Guidelines for Selecting a Flow Structure

When you are selecting a Flow Structure for your presentation, consider these factors:

  • The presenter's individual style. Choose a Flow Structure that feels right. A little experimentation and practice will help you decide which option works best for you. The fact that one of your colleagues had success with a particular Flow Structure doesn't mean that you will, too. Of course, this gives the lie to the very notion of the one-size-fits-all corporate pitch.

  • The audience's primary interest. As you've seen, different Flow Structures emphasize different aspects of the story. Choose a Flow Structure that focuses on what interests or concerns your audience most. Remember that Opportunity/Leverage works well for investor presentations and Form/Function for industry peer groups.

    A biotechnology company used the former Flow Structure for their IPO road show by starting with the opportunity (the market for their target disease) and then moving on to how their technology addressed or leveraged that market. Shortly after they went public, they were invited to appear at an industry conference. For this presentation, they moved their Form (that is, their technology, or their secret sauce) to the top, and moved their Function (that is, the market for their technology) to the later position.

  • Innate story factors. Some stories lend themselves naturally to a particular Flow Structure. Take advantage of that tendency. For example, a company or industry going through a transition is a prime candidate for the Chronological option.

  • The established agenda. If you are participating in a conference, seminar, or other gathering in which your presentation is expected to conform to a set format or respond to a particular challenge or question, then use a Flow Structure that meets those requirements.

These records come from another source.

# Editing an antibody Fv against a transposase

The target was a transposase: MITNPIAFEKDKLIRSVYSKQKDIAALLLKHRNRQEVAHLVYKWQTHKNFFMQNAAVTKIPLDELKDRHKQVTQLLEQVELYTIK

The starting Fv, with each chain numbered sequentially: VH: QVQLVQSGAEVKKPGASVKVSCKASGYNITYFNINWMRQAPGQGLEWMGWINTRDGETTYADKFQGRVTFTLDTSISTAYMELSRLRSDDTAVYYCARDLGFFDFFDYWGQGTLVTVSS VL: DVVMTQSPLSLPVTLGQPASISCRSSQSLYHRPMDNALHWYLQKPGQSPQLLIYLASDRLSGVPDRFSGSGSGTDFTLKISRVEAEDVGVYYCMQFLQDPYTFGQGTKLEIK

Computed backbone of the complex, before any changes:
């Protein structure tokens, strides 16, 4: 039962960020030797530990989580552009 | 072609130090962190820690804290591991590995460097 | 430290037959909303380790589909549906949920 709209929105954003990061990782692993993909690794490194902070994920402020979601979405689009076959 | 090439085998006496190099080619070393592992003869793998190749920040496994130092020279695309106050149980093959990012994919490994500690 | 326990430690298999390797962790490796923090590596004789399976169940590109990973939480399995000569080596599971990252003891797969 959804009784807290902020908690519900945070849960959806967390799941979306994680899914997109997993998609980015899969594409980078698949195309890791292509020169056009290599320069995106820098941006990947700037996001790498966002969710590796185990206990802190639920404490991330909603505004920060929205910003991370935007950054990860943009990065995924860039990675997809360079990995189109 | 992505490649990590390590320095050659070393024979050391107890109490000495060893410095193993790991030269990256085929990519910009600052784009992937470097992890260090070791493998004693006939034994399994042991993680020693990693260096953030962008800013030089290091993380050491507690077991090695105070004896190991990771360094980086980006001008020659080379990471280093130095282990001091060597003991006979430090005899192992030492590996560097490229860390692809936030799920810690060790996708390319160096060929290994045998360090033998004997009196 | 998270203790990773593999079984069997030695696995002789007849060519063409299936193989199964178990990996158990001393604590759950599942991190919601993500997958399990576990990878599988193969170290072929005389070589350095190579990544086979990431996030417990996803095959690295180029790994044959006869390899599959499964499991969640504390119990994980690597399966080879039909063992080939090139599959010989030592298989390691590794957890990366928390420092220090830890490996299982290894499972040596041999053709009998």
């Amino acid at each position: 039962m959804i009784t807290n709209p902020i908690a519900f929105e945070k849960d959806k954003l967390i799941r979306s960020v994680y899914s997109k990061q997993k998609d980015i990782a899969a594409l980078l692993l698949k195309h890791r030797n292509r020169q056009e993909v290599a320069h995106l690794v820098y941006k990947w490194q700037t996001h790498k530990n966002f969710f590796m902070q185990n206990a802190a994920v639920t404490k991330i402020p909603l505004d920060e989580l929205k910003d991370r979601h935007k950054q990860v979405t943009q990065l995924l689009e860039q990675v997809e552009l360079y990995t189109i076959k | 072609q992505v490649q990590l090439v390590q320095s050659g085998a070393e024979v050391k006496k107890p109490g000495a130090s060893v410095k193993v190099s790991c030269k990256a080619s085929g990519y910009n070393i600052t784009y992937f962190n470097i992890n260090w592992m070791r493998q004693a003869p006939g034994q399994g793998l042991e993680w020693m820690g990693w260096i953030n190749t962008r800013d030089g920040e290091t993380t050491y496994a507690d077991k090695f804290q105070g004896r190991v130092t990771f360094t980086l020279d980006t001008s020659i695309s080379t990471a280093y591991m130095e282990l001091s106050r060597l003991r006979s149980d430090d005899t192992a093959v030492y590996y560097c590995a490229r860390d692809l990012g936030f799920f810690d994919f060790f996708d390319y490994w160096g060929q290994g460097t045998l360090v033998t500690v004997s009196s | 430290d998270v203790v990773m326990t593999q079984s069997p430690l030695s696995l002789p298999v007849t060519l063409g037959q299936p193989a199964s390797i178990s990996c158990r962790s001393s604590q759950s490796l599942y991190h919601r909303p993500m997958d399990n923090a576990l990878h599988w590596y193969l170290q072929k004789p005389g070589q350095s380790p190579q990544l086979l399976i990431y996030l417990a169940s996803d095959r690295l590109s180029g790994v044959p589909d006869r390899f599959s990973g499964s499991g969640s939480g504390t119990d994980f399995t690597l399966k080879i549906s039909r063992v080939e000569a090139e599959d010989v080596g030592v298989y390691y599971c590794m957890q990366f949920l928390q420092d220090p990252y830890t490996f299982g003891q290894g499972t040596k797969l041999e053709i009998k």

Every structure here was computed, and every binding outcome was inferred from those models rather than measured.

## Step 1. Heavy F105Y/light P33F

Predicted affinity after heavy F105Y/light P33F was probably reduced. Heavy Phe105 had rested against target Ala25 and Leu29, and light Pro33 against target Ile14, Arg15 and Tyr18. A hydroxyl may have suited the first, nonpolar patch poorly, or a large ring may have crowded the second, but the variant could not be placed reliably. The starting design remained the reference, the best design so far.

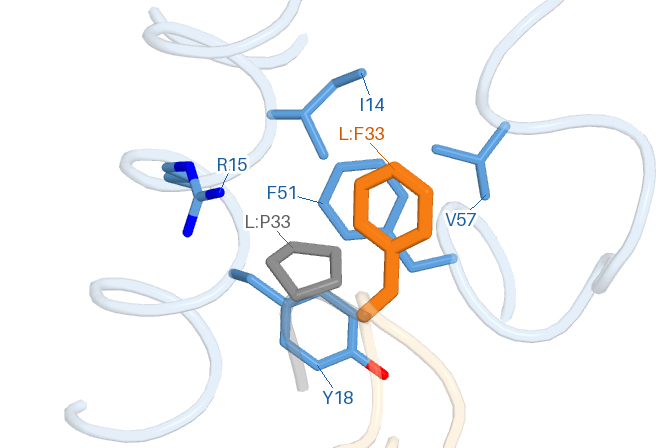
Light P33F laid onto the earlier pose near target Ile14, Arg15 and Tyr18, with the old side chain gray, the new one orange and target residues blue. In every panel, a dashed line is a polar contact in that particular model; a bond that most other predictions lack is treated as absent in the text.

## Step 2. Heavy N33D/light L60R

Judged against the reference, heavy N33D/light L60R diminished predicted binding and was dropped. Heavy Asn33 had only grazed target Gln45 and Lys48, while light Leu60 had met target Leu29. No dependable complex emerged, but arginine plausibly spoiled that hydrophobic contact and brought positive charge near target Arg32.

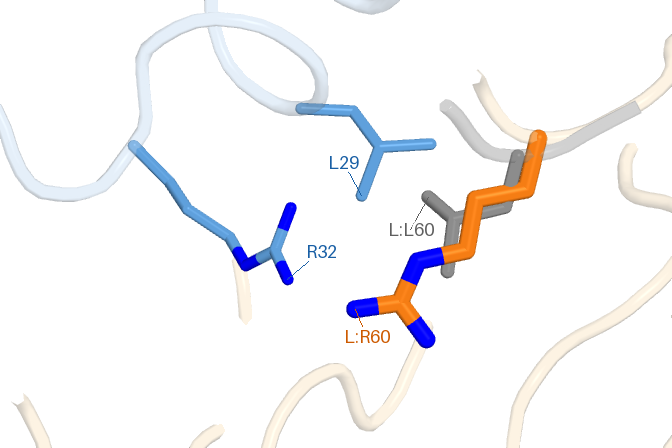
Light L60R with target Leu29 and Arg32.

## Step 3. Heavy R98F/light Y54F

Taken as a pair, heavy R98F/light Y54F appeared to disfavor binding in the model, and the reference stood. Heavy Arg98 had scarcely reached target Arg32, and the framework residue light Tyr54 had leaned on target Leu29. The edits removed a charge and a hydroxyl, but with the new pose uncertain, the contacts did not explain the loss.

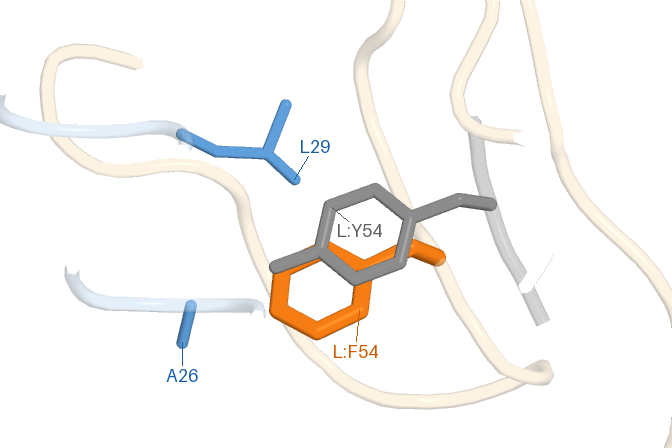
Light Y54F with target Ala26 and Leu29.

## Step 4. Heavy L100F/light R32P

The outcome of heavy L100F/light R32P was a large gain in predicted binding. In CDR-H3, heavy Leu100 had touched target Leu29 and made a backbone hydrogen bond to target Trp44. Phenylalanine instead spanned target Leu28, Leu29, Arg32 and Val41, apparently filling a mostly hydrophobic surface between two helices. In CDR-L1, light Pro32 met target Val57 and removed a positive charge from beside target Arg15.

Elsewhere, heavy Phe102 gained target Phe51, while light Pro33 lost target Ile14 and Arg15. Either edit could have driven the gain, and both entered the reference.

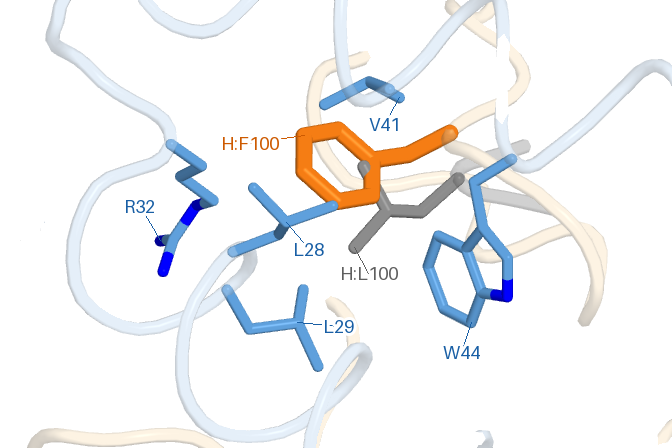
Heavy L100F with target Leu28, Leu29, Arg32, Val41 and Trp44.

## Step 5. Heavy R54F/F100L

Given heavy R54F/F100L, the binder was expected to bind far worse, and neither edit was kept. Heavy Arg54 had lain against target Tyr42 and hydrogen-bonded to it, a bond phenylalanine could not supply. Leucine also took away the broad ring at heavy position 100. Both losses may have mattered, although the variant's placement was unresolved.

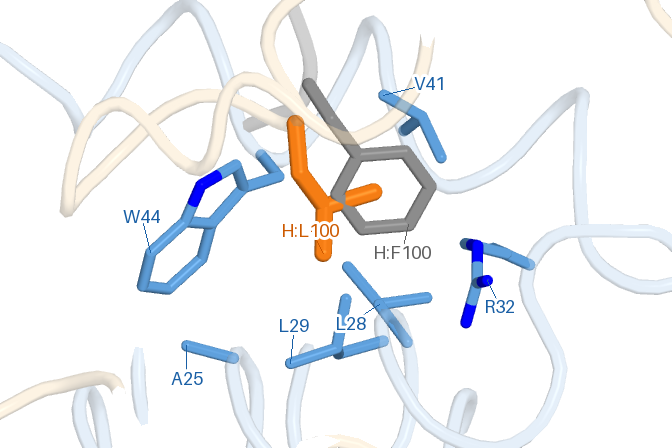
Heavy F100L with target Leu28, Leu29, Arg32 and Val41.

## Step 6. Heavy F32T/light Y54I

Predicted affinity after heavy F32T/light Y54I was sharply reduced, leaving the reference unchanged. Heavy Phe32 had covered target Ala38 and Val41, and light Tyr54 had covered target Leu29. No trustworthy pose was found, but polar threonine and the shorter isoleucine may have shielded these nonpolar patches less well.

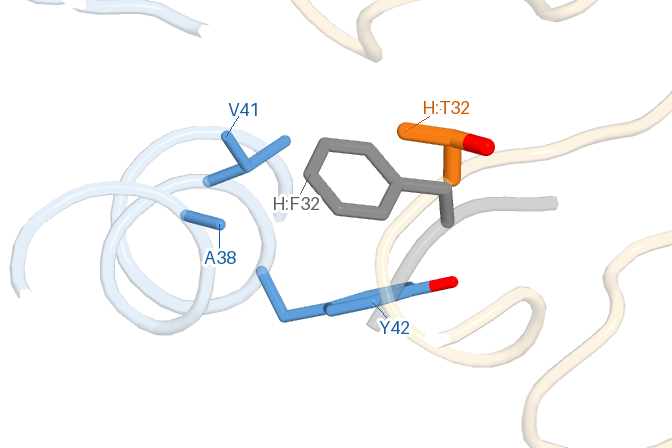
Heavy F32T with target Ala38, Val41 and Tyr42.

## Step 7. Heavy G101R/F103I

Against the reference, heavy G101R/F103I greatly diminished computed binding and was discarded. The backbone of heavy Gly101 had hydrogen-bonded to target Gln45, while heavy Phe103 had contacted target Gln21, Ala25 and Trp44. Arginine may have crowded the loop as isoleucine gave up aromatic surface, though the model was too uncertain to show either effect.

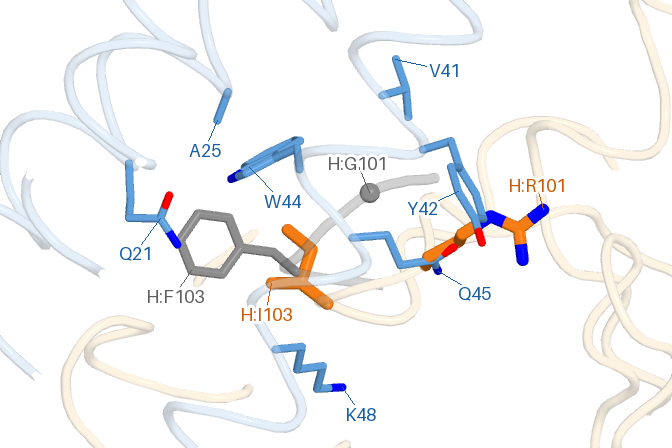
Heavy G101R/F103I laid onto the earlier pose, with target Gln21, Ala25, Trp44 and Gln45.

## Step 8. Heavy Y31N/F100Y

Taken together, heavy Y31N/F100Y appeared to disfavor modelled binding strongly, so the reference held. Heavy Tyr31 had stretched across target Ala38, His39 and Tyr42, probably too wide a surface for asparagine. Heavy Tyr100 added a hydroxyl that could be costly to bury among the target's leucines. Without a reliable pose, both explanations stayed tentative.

  • Esthetic sense. This is another way of saying instinct. If you have a strong feeling that one Flow Structure just “looks good” or “sounds good” or “works well” when applied to your story, then go for it! Don't try to cram your story into a Flow Structure that feels awkward. If you are comfortable making your presentation because it pleases your esthetic instincts, then you will transmit your comfort to your audience, and they will empathize with you.